Supplied material section start

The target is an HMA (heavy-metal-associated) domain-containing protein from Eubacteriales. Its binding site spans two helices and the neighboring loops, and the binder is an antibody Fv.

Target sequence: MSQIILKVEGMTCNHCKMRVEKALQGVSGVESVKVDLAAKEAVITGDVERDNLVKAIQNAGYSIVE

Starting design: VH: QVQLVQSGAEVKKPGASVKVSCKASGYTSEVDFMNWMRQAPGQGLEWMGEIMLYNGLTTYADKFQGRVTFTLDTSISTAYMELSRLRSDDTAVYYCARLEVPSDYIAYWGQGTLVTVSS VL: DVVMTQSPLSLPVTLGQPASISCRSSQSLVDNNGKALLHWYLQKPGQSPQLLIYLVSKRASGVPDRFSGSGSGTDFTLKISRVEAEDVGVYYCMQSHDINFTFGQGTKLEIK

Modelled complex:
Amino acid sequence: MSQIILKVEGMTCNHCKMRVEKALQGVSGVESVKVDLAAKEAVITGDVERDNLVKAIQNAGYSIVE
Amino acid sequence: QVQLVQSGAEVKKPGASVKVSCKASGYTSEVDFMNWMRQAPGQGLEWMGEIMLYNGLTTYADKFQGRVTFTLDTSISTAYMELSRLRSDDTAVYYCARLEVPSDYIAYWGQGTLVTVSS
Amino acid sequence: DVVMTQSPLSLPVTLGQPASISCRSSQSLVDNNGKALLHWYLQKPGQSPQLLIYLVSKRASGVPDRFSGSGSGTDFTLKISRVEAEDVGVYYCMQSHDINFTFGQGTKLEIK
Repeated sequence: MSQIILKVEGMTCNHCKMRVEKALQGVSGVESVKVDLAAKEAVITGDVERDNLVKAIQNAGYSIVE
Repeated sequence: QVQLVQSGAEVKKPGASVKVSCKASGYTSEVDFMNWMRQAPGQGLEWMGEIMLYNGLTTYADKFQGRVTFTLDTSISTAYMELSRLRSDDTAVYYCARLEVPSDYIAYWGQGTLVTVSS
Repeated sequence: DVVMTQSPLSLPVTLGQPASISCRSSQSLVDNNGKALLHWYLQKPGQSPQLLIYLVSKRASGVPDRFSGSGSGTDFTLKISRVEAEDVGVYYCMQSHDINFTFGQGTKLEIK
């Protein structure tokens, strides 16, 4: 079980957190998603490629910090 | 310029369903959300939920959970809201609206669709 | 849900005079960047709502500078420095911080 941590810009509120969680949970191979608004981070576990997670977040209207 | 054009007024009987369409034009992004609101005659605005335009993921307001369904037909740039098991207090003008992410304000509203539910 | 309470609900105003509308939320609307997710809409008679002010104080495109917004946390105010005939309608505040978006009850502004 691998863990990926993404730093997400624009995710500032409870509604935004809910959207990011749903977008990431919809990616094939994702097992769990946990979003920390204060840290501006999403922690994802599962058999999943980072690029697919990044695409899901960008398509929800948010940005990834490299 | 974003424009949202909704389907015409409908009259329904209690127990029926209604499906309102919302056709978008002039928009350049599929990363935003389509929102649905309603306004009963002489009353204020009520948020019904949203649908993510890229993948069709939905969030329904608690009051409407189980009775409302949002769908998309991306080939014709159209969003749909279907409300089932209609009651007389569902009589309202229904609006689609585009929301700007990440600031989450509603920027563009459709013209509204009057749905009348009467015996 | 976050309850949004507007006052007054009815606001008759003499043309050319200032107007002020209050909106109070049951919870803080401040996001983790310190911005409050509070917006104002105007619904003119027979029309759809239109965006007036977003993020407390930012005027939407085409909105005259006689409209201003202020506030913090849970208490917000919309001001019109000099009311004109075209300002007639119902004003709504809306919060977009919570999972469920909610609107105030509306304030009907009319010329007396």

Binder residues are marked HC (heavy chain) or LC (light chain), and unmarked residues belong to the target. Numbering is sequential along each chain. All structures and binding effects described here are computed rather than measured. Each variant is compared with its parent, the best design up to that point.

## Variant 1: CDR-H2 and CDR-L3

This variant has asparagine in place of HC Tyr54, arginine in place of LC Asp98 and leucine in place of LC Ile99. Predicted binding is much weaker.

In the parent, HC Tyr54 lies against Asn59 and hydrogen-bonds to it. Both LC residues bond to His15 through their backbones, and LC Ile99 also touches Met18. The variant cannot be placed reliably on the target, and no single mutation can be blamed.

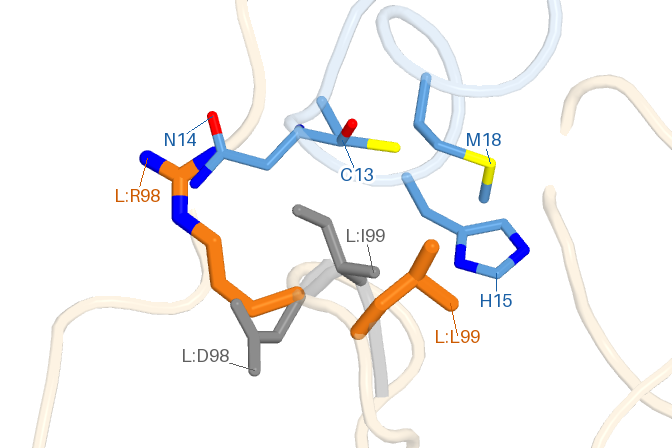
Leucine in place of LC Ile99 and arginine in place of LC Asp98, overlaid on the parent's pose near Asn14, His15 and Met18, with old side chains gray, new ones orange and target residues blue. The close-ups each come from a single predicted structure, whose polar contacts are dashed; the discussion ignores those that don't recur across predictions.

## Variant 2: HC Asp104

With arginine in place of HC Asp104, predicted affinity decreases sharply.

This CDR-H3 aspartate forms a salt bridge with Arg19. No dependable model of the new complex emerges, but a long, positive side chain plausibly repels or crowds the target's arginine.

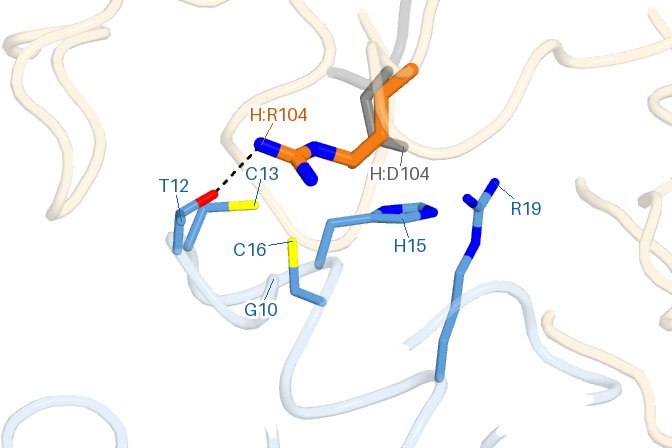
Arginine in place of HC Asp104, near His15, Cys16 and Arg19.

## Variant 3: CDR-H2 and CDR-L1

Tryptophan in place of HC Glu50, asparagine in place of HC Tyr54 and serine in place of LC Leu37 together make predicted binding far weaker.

Supplied material section end

## Task statement
Keep both end lines and retype everything in the records above from the line containing "Binder residues are" through the line containing "## Variant 1: CDR-H2 and CDR-L3", exactly, with nothing else.

## Exercise output
Binder residues are marked HC (heavy chain) or LC (light chain), and unmarked residues belong to the target. Numbering is sequential along each chain. All structures and binding effects described here are computed rather than measured. Each variant is compared with its parent, the best design up to that point.

## Variant 1: CDR-H2 and CDR-L3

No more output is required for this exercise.